- What to produce:
Look below for the line with "The site was" and the line with "L52F+I58Q+I100V altered Leu52"; repeat exactly those two lines and all lines between them, but no pictures.

##### Data for this exercise

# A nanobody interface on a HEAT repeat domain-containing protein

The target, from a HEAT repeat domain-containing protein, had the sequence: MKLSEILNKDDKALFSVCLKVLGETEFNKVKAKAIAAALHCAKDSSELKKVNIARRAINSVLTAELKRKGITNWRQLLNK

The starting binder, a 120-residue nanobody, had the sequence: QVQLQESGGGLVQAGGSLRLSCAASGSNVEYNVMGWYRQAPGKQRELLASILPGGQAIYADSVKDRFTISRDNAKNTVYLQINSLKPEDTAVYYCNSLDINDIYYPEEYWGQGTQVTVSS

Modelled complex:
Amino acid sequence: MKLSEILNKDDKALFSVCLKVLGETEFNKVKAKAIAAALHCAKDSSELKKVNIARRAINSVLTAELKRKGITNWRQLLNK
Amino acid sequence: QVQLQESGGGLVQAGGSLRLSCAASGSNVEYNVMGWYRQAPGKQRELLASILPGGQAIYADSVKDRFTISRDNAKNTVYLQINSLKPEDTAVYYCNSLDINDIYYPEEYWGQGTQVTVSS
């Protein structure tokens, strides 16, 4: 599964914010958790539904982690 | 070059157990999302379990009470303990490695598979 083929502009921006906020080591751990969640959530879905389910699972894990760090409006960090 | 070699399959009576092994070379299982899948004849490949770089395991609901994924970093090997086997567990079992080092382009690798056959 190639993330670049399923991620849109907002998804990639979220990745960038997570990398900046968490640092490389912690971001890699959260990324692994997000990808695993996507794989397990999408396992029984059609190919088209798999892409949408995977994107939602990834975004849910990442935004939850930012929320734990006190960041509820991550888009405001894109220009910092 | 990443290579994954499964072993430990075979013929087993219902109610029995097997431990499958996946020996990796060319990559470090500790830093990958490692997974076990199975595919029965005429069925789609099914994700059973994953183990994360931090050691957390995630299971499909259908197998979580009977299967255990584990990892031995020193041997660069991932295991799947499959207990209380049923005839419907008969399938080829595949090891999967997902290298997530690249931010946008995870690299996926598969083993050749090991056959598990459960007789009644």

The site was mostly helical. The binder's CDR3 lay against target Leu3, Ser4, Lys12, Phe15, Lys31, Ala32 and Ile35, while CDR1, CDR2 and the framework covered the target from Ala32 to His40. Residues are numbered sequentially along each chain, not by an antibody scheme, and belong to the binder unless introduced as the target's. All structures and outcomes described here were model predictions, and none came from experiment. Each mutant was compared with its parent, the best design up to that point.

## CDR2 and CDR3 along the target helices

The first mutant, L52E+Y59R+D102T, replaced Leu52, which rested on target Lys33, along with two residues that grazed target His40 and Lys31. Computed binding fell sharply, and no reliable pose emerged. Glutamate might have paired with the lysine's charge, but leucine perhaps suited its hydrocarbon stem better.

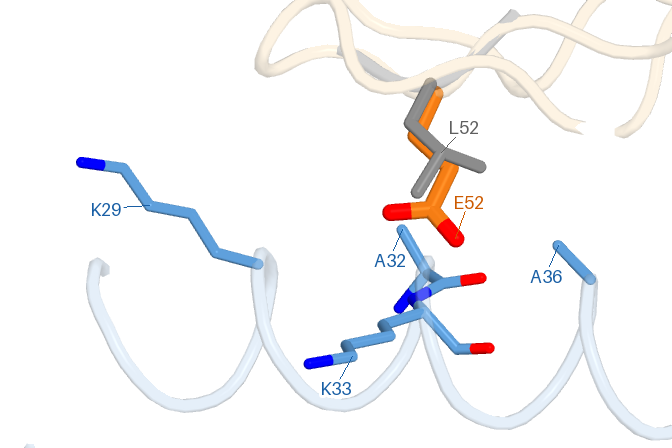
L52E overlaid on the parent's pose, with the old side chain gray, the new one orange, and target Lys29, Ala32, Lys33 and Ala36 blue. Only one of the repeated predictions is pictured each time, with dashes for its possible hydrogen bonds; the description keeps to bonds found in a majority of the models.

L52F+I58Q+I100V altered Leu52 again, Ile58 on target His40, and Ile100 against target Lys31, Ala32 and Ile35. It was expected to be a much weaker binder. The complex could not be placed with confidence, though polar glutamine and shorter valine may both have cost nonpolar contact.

##########
##### Data for this exercise

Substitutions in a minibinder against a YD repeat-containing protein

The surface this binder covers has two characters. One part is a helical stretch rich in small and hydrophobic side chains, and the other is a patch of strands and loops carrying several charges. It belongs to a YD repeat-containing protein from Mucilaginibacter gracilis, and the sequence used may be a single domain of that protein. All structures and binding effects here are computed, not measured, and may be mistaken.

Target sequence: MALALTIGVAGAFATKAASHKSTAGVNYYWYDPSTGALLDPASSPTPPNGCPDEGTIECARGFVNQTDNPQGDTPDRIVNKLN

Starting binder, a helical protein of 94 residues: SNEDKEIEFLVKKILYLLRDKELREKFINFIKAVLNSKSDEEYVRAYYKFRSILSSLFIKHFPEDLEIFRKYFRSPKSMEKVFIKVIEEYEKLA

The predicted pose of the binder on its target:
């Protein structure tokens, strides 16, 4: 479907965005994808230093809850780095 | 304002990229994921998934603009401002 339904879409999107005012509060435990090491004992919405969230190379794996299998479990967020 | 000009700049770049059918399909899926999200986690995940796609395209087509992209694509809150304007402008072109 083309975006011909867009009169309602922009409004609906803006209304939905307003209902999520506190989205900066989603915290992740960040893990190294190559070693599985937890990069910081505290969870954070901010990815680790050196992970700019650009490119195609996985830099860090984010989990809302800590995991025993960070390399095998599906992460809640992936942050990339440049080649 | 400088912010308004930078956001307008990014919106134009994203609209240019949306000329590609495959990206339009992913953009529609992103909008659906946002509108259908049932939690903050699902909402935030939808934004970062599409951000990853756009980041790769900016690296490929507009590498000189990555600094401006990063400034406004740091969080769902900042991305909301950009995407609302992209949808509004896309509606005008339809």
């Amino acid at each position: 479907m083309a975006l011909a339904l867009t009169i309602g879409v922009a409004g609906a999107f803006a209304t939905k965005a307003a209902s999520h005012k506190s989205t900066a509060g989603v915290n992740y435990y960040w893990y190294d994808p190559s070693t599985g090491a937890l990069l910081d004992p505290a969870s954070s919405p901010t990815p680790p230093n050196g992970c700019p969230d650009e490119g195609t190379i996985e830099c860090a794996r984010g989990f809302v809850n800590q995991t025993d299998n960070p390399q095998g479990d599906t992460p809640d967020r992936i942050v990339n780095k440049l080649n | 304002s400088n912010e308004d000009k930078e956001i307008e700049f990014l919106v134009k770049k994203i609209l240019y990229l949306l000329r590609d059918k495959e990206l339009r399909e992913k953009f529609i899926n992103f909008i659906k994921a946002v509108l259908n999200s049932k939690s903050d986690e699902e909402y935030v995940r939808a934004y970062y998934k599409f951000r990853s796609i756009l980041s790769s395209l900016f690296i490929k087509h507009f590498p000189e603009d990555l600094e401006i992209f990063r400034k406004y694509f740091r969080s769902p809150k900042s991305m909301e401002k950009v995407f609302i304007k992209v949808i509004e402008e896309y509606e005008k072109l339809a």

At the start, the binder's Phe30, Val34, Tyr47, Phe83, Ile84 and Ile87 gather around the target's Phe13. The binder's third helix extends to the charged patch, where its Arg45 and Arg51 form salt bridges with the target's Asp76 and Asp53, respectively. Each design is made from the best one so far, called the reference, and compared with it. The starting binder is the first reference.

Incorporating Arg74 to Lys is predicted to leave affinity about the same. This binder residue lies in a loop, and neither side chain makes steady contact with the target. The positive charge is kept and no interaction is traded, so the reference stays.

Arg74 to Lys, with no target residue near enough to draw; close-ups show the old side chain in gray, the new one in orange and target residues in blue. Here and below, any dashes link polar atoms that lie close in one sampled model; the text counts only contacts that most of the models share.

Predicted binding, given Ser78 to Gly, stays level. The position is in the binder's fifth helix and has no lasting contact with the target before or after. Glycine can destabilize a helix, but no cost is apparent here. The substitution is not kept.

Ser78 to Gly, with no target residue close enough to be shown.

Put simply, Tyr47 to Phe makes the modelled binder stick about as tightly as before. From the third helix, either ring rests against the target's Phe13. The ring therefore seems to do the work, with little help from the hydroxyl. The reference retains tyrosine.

##########

- Finished task:
The site was mostly helical. The binder's CDR3 lay against target Leu3, Ser4, Lys12, Phe15, Lys31, Ala32 and Ile35, while CDR1, CDR2 and the framework covered the target from Ala32 to His40. Residues are numbered sequentially along each chain, not by an antibody scheme, and belong to the binder unless introduced as the target's. All structures and outcomes described here were model predictions, and none came from experiment. Each mutant was compared with its parent, the best design up to that point.

## CDR2 and CDR3 along the target helices

The first mutant, L52E+Y59R+D102T, replaced Leu52, which rested on target Lys33, along with two residues that grazed target His40 and Lys31. Computed binding fell sharply, and no reliable pose emerged. Glutamate might have paired with the lysine's charge, but leucine perhaps suited its hydrocarbon stem better.

L52E overlaid on the parent's pose, with the old side chain gray, the new one orange, and target Lys29, Ala32, Lys33 and Ala36 blue. Only one of the repeated predictions is pictured each time, with dashes for its possible hydrogen bonds; the description keeps to bonds found in a majority of the models.

L52F+I58Q+I100V altered Leu52 again, Ile58 on target His40, and Ile100 against target Lys31, Ala32 and Ile35. It was expected to be a much weaker binder. The complex could not be placed with confidence, though polar glutamine and shorter valine may both have cost nonpolar contact.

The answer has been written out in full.